Sugar Pills

by Dr. Thomas deHoop – Kalispell OB/GYN

Question:   I am currently on oral contraception and a friend of mine told me that I could avoid having my period by beginning a new packet of pills on the day that I would normally be starting “sugar pills” at the end of the pack.  Is this true?


Answer:  Your friend is correct. You can take active pills continuously and avoid menses for an indefinite period of time.  Most monthly oral contraceptive  pills ( OCPs) have 21 days of active pills and 7 days of a  placebo or “sugar” pill.The function of the placebo pill is to stop all the hormonal support to the lining of the uterus so it will shed.  Continuing to take active pills ( the first 21 days) of combination ( estrogen and progesterone) OCPs beyond 21 days can extend the time between periods and be done safely.  By taking only the active pills, you support the lining of the uterus until you decide to stop for a week.  This is the idea behind several OCPs on the market that have 9 weeks of active pills and 7 days of placebo or “sugar”pills.

If you are doing this with a monthly pill, it is important that you use a pill brand that has the same amount of hormones for each of the first 21 days ( monophasic pills).  Multiphasic pills change the amount of hormones during each week of the first 21; taking the pills for more than 21 days means you will have varying amounts of hormones each week which may lead to breakthrough bleeding.  Since you will be starting a new pack every three weeks, you need to make sure you have enough pills every month.  The best way is to have your provider write a prescription for the pills to be taken continuously.  You will need 4 packs every 3 months.

Controlling the timing of when periods occur is one of the non-contraceptive benefits of oral contraceptive pills (OCPs).  Other benefits include a reduction in ovarian cancer, uterine cancer, pelvic infection, painful periods, heavy bleeding, and benign breast disease.  With monophasic pills, you can continue taking active pills for up to 6 to 9 weeks before breakthrough bleeding may occur.  Every woman responds differently and will have breakthrough bleeding after a variable amount of time.

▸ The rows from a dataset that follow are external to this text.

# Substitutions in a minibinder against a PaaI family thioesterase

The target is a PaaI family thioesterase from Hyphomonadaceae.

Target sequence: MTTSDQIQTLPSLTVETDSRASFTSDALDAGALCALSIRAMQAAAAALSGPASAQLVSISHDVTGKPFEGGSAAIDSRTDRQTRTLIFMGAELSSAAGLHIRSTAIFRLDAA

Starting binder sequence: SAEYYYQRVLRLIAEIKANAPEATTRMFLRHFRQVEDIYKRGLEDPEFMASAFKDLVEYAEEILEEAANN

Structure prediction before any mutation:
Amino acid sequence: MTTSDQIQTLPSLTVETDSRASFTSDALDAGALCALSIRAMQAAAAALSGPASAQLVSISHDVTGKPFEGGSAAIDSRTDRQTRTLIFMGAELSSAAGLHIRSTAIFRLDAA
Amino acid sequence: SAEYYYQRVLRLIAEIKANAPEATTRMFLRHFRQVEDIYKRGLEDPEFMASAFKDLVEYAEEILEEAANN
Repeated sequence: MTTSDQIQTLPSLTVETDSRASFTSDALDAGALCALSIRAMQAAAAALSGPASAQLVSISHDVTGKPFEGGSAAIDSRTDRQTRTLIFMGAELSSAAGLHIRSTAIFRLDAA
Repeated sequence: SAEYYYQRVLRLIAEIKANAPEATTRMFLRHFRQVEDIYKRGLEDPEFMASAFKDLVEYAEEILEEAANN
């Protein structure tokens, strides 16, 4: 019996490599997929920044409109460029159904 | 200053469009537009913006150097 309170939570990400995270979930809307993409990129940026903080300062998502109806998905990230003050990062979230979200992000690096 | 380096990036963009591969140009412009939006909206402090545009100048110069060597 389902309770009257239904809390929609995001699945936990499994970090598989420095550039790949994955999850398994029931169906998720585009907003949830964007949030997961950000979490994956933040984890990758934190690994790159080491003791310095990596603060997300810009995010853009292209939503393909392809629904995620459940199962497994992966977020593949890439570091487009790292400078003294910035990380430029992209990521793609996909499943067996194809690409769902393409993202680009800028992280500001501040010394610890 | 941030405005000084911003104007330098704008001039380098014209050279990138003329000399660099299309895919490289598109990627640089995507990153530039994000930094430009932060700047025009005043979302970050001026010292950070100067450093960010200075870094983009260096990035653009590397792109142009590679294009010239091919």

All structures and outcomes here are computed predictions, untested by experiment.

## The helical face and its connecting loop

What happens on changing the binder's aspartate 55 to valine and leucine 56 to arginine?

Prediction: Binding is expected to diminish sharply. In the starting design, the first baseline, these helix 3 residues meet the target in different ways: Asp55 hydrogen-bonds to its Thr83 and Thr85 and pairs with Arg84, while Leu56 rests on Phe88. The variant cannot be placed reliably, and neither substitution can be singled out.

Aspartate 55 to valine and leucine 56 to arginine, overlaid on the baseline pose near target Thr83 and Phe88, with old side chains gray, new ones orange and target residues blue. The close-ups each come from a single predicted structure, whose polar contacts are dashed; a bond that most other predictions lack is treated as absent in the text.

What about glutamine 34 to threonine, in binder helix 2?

Most studies have shown that most women will not experience breakthrough bleeding up to 9 weeks of active pills.  You can extend past this, but expect that you may have some breakthrough bleeding.  If breakthrough bleeding occurs, you can stop and take the placebo pills for 7 days and start a period that will bring you back to baseline.

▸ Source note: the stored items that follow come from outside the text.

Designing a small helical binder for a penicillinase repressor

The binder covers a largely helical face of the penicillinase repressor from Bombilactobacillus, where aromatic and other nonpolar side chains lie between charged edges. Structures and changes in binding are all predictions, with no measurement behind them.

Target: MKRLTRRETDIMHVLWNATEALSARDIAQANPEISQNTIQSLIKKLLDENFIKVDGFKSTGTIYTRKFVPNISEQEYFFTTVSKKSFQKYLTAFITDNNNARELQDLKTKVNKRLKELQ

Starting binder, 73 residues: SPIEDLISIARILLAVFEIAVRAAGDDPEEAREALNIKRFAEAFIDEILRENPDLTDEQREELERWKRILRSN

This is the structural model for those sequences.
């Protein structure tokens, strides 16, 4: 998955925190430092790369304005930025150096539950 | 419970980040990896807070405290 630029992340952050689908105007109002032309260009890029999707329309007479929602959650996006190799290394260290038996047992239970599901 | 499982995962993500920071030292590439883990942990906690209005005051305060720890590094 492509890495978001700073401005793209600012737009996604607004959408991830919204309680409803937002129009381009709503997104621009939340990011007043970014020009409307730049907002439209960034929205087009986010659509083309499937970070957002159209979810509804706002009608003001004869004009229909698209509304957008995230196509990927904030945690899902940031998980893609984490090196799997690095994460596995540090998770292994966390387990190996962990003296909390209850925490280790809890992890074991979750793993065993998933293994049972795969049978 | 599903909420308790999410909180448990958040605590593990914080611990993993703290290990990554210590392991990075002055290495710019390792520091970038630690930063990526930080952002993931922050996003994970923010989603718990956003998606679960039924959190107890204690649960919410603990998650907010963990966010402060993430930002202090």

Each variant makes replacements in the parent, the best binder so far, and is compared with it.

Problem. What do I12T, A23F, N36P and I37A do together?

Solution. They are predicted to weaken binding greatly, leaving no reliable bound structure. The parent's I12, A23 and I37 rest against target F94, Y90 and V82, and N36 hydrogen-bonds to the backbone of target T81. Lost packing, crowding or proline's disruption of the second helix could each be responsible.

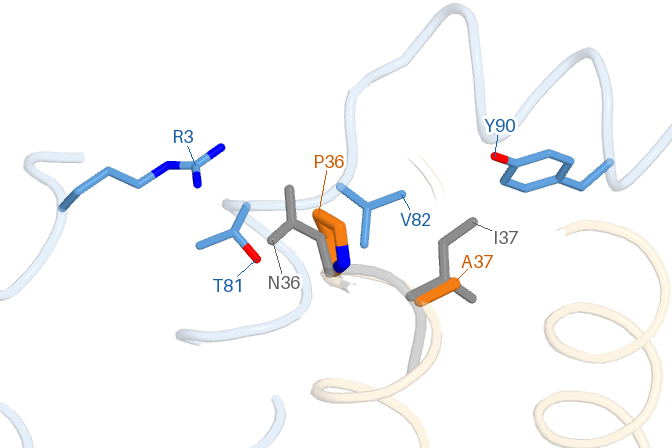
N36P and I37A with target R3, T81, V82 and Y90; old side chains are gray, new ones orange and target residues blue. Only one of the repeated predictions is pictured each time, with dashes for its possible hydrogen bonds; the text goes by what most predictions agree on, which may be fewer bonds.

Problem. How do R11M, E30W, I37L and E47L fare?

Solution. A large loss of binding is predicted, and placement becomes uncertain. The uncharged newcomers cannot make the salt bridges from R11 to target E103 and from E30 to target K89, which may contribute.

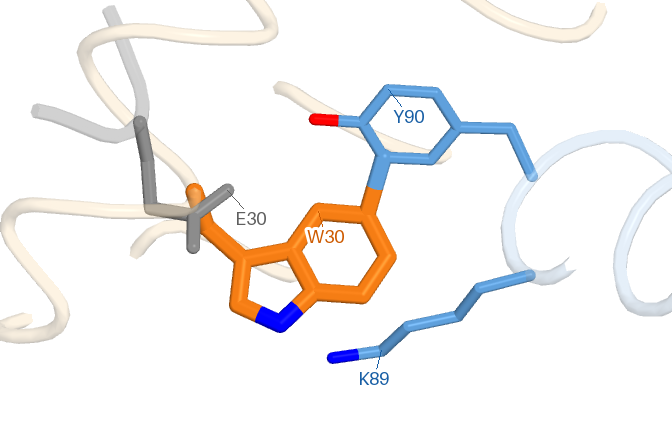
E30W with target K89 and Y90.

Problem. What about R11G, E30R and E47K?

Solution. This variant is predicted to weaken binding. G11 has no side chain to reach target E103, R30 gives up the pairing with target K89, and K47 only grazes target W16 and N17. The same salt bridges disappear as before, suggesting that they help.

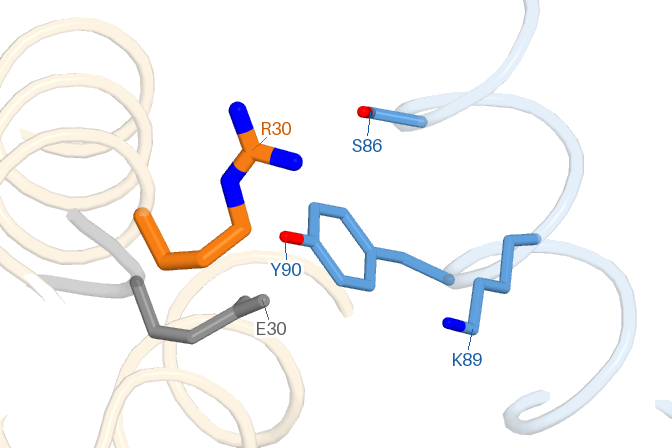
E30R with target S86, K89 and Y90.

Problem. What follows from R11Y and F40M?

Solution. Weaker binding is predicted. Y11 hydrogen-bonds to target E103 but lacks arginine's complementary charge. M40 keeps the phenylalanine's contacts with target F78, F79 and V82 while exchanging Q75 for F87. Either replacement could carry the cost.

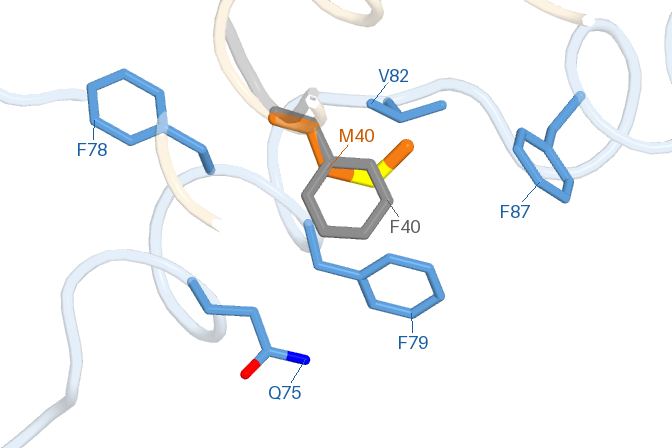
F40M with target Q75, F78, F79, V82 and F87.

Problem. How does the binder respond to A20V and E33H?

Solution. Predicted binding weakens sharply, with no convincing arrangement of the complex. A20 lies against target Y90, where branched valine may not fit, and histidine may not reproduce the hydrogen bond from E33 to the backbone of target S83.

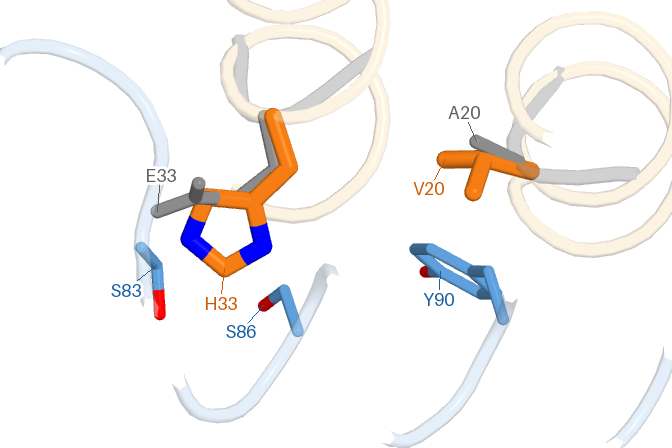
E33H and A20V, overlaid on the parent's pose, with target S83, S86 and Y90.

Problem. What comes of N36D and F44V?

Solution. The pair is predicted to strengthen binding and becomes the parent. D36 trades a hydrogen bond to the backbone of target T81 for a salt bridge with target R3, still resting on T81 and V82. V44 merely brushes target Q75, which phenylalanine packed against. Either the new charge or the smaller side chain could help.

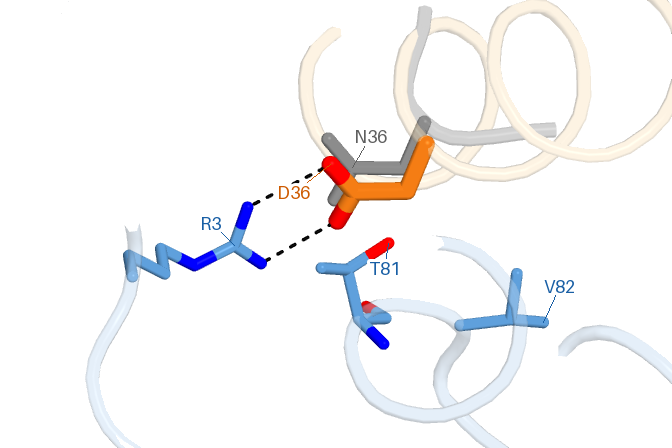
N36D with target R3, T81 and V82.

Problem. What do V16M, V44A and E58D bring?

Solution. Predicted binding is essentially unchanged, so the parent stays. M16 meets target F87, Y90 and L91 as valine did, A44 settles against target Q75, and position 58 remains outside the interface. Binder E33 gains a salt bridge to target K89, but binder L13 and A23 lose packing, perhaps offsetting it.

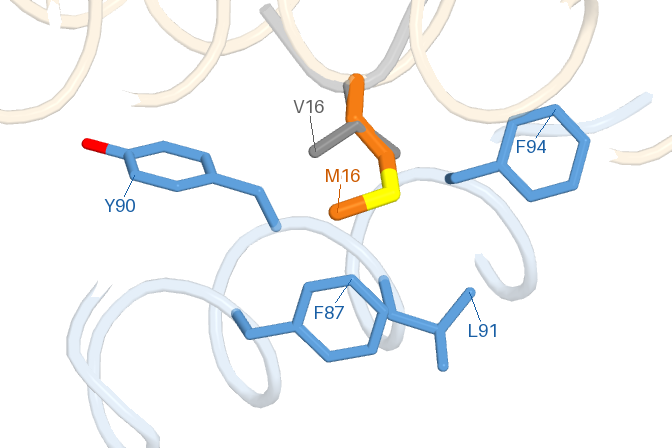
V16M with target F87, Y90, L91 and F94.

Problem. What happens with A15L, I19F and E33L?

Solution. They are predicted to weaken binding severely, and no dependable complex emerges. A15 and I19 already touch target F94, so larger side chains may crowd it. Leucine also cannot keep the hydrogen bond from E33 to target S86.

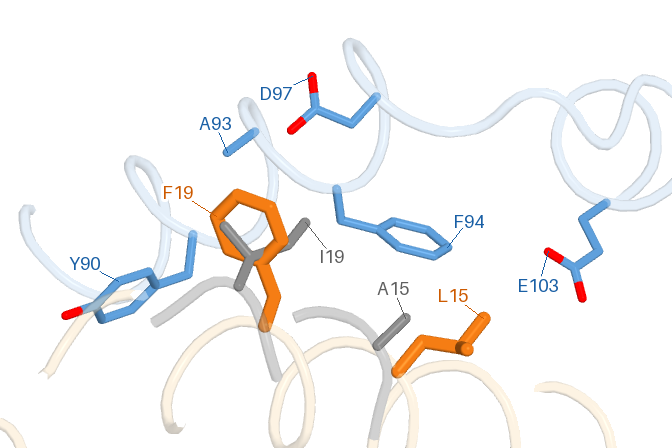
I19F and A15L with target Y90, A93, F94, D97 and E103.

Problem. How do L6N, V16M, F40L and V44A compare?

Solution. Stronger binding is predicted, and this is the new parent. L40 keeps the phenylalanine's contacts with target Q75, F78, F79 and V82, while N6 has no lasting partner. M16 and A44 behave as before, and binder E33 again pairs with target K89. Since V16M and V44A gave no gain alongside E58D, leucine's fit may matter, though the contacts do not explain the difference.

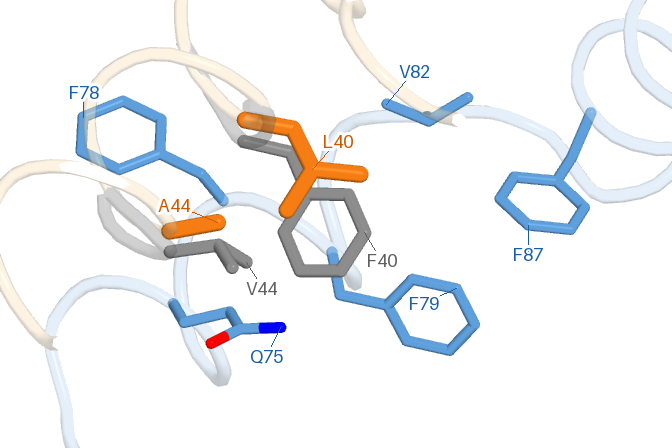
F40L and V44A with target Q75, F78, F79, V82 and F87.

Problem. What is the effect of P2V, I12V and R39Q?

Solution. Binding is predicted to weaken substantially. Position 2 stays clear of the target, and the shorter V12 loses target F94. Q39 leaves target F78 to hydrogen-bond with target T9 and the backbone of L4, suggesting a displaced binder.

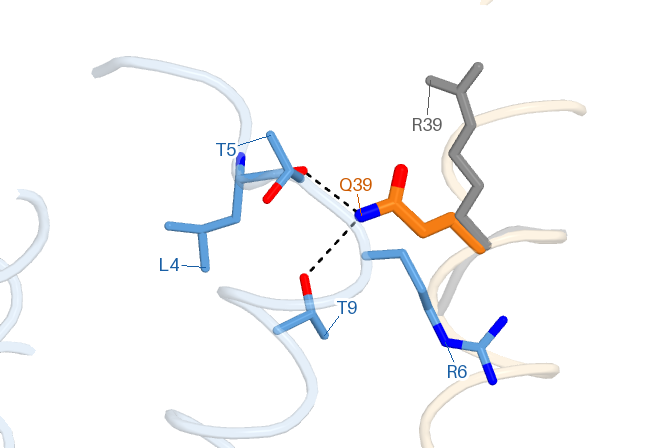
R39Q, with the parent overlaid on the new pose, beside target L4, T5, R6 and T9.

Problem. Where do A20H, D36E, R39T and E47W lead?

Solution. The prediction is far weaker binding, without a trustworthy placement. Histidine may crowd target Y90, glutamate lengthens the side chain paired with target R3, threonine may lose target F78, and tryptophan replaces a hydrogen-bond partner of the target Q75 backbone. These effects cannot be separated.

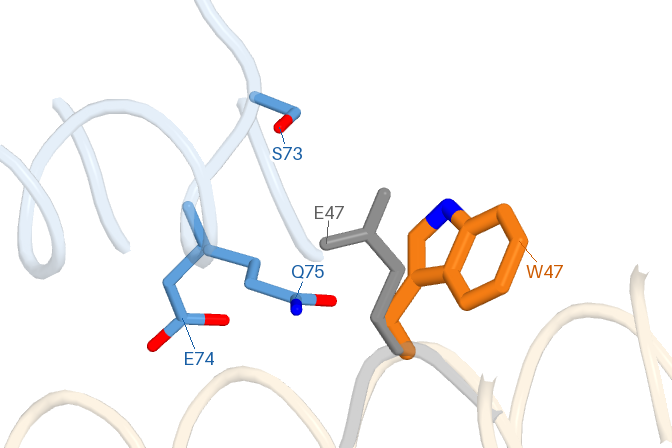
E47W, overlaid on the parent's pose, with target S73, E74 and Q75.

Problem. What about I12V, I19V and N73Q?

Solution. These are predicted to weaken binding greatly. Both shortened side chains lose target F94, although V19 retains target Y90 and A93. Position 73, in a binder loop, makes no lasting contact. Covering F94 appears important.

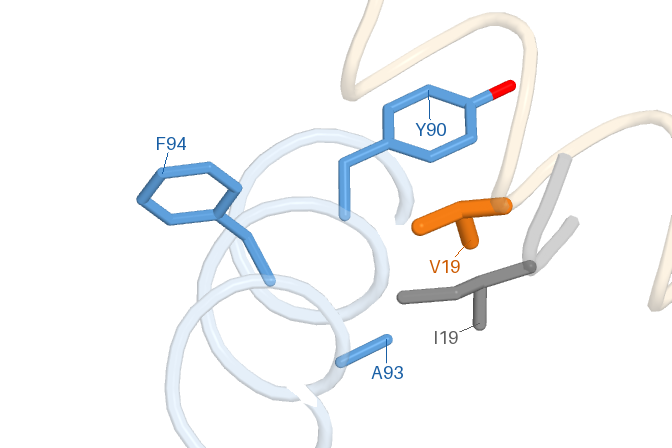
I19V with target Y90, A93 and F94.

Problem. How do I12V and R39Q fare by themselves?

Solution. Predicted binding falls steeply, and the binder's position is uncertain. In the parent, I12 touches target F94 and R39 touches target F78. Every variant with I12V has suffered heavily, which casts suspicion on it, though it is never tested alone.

To make sure that the pill doesn’t fail, you should make sure that you don’t take the placebo or “sugar” pills for more than 7 days.  These pills at the end of a pack don’t have any hormones that suppress ovulation which is why a period occurs.  If you take these for more than 7 days, you increase the chance that ovulation and pregnancy can occur.

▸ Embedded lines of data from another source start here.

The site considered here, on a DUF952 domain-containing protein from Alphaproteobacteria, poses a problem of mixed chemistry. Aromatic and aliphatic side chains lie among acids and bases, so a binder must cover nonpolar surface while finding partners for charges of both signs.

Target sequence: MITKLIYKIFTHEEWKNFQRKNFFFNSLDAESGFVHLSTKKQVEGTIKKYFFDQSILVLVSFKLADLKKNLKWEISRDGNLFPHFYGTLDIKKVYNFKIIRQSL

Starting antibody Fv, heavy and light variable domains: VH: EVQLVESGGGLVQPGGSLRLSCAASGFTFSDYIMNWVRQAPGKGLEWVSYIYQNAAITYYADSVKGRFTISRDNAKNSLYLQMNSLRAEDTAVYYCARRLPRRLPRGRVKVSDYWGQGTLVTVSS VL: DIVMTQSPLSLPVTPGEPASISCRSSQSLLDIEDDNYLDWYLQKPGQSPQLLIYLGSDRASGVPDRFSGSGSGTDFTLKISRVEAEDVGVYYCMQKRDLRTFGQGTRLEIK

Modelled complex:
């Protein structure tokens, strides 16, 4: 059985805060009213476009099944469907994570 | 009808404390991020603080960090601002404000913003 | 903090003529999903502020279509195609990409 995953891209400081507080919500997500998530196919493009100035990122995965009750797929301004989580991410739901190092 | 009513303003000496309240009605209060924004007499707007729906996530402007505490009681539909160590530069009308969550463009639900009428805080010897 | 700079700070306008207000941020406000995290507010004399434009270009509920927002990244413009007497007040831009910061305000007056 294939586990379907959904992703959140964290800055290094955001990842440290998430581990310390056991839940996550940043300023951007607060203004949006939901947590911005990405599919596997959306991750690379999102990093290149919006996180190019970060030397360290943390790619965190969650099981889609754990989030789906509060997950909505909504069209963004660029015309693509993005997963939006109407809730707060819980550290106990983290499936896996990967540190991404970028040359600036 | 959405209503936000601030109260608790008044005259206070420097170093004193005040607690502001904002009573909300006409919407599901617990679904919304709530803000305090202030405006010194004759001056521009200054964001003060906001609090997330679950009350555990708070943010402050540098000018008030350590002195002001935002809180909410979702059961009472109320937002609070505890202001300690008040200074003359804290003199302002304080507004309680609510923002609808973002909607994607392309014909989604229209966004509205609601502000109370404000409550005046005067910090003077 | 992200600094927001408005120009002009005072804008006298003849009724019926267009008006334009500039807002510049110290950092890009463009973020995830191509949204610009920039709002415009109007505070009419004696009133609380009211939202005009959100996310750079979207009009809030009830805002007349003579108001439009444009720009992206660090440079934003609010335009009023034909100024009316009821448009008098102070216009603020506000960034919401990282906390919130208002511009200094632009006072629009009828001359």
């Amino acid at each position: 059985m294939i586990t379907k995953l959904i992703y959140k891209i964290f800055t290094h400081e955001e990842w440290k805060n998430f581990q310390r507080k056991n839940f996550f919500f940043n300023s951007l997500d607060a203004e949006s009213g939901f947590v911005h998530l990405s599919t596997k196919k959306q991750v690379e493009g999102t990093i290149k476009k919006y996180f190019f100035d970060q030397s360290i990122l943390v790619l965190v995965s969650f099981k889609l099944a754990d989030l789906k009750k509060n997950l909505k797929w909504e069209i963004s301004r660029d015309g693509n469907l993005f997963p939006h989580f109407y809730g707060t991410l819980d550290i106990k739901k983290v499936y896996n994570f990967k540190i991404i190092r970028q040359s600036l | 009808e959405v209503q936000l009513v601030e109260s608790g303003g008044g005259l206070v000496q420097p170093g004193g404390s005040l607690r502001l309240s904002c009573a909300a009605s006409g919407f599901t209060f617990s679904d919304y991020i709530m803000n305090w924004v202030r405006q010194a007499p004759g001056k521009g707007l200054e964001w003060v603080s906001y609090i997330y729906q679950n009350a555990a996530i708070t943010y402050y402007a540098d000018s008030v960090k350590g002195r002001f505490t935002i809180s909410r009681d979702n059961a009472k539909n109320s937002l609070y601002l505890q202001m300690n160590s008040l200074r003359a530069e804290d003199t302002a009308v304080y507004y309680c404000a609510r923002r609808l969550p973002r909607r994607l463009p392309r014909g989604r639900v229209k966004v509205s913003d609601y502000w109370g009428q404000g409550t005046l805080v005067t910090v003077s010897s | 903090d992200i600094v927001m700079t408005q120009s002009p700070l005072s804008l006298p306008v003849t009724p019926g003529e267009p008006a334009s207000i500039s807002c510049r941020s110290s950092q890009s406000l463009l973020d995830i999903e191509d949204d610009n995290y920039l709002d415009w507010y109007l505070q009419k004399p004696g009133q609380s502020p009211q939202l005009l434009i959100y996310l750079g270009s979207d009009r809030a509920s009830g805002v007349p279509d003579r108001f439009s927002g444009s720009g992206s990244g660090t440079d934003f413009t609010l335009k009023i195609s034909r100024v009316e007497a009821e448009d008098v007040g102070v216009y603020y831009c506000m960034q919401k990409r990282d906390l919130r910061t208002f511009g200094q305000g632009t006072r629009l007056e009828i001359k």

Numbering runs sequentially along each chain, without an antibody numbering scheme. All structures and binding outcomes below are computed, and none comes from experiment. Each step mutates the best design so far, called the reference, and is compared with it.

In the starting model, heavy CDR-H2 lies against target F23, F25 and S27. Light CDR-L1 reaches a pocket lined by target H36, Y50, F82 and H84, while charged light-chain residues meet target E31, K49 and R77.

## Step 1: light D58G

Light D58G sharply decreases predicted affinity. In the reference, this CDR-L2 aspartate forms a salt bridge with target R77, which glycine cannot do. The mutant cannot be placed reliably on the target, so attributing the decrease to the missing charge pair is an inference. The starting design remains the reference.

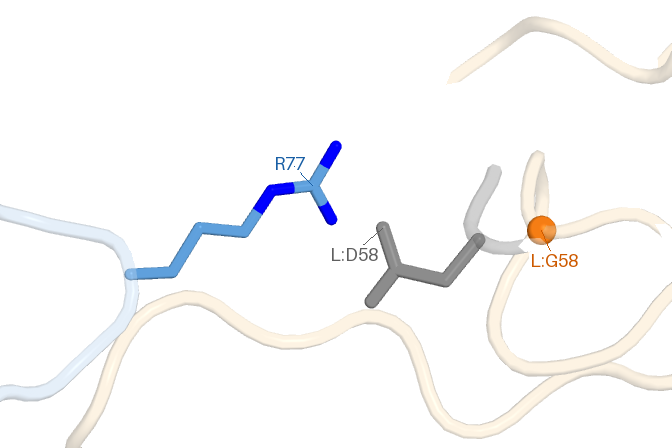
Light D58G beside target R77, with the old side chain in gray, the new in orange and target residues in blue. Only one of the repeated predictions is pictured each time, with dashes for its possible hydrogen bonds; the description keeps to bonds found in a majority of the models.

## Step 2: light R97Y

To make sure you are on the right pill, and there are no contraindications to continuous pill usage, you should discuss this with your healthcare provider before making a change.

PLEASE NOTE: This information is not intended to be medical advice.  It is general health information and does not take into account your particular health status nor is it a substitute for personal medical care.  Kalispell OB/GYN shall not be liable for any damages arising out of the use of the content herein.